Die Unruhen begannen, als sich gegnerische Fanlager während des Spiels gegenseitig attackierten. Mehr als 50 Personen waren in die Schlägerei verwickelt, bei der sechs Menschen Verletzungen davontrugen. Diese Verletzungen standen im Zusammenhang mit den körperlichen Auseinandersetzungen und waren unabhängig von den Folgen durch den Einsatz von Pyrotechnik im Stadion.

Drei VfB-Lübeck-Anhänger erlitten eine Rauchgasvergiftung, nachdem in ihrem Block Leuchtfackeln gezündet worden waren. Neun weitere Personen zogen sich leichte Verletzungen während des Spiels zu. Die Polizei schritt umgehend ein, um die Kämpfe zu beenden, und nahm Personalien der Beteiligten auf.

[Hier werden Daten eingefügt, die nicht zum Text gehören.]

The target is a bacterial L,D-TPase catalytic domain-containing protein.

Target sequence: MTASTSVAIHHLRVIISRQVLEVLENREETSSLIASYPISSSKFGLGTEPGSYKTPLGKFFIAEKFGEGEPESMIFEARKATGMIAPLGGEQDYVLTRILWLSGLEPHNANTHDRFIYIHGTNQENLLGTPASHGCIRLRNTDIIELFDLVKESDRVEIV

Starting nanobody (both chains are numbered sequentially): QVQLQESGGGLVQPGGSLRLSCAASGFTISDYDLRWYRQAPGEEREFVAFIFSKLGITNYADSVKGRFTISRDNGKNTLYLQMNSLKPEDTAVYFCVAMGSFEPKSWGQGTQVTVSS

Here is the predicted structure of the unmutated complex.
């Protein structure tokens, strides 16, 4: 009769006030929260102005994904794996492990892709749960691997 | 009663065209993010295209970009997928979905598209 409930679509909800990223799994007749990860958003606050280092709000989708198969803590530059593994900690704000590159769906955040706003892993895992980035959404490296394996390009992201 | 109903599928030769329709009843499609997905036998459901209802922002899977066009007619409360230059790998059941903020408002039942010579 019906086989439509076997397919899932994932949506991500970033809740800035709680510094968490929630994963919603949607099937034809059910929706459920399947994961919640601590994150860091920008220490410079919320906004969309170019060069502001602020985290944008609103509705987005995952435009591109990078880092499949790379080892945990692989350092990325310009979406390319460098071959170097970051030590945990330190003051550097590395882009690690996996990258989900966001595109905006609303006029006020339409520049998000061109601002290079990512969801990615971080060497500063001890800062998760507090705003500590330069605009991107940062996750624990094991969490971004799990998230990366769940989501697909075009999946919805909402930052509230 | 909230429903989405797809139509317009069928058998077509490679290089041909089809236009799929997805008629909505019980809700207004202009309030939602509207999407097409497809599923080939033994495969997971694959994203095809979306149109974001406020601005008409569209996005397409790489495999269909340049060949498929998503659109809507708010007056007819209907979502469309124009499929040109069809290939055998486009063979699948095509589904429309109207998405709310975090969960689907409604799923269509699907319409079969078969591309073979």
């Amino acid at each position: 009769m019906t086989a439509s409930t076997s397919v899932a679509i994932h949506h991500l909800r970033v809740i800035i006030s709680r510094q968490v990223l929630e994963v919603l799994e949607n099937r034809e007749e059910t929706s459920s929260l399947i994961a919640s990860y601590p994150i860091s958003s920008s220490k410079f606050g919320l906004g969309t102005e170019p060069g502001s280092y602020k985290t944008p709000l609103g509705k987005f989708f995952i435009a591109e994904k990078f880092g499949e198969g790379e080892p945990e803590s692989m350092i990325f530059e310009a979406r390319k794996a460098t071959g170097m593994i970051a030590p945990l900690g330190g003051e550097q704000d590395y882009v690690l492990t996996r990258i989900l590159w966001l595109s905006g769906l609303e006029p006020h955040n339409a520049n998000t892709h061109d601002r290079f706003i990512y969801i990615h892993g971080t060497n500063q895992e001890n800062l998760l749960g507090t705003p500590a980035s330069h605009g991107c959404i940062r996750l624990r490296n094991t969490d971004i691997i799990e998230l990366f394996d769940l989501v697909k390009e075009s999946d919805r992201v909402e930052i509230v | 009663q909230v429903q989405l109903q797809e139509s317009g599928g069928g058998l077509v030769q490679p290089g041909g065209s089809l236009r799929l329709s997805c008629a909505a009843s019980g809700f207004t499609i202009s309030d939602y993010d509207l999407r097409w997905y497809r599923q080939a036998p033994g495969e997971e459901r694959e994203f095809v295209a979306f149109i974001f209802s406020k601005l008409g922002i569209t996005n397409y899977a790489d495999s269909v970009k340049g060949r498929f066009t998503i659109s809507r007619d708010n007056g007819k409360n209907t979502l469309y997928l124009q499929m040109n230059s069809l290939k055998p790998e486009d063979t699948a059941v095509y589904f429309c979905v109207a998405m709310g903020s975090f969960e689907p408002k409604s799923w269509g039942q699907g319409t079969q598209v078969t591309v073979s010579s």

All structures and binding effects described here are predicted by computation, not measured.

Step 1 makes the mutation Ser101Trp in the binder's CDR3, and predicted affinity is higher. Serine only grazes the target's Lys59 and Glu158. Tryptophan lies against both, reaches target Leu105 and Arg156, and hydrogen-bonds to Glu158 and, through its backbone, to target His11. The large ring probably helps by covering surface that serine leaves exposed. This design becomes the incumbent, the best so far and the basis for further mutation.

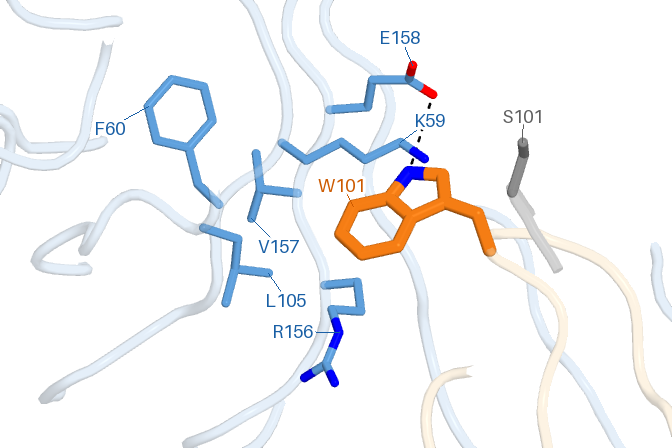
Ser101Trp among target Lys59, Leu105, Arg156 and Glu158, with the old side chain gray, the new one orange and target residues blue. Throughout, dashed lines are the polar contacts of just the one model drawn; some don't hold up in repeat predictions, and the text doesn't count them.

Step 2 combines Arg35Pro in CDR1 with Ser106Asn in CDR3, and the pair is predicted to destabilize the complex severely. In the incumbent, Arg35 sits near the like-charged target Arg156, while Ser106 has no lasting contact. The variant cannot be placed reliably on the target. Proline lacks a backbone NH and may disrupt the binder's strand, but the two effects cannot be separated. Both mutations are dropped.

Im Anschluss wurden verstärkte Streifen um das Stadion eingesetzt, um weitere Ausschreitungen zu verhindern. Die Behörden haben Ermittlungen zur Ursache der Konfrontation eingeleitet. Angesichts der hohen Zahl der Beteiligten rechnet die Polizei mit einer längeren Dauer der Untersuchungen.

Bei dem Vorfall wurden sechs Fans durch die Schlägerei verletzt, drei weitere litten unter den Folgen der Pyrotechnik. Die Ermittler sammeln weiterhin Beweise, um den Auslöser der Gewalt zu klären. Die Ermittlungen dauern an.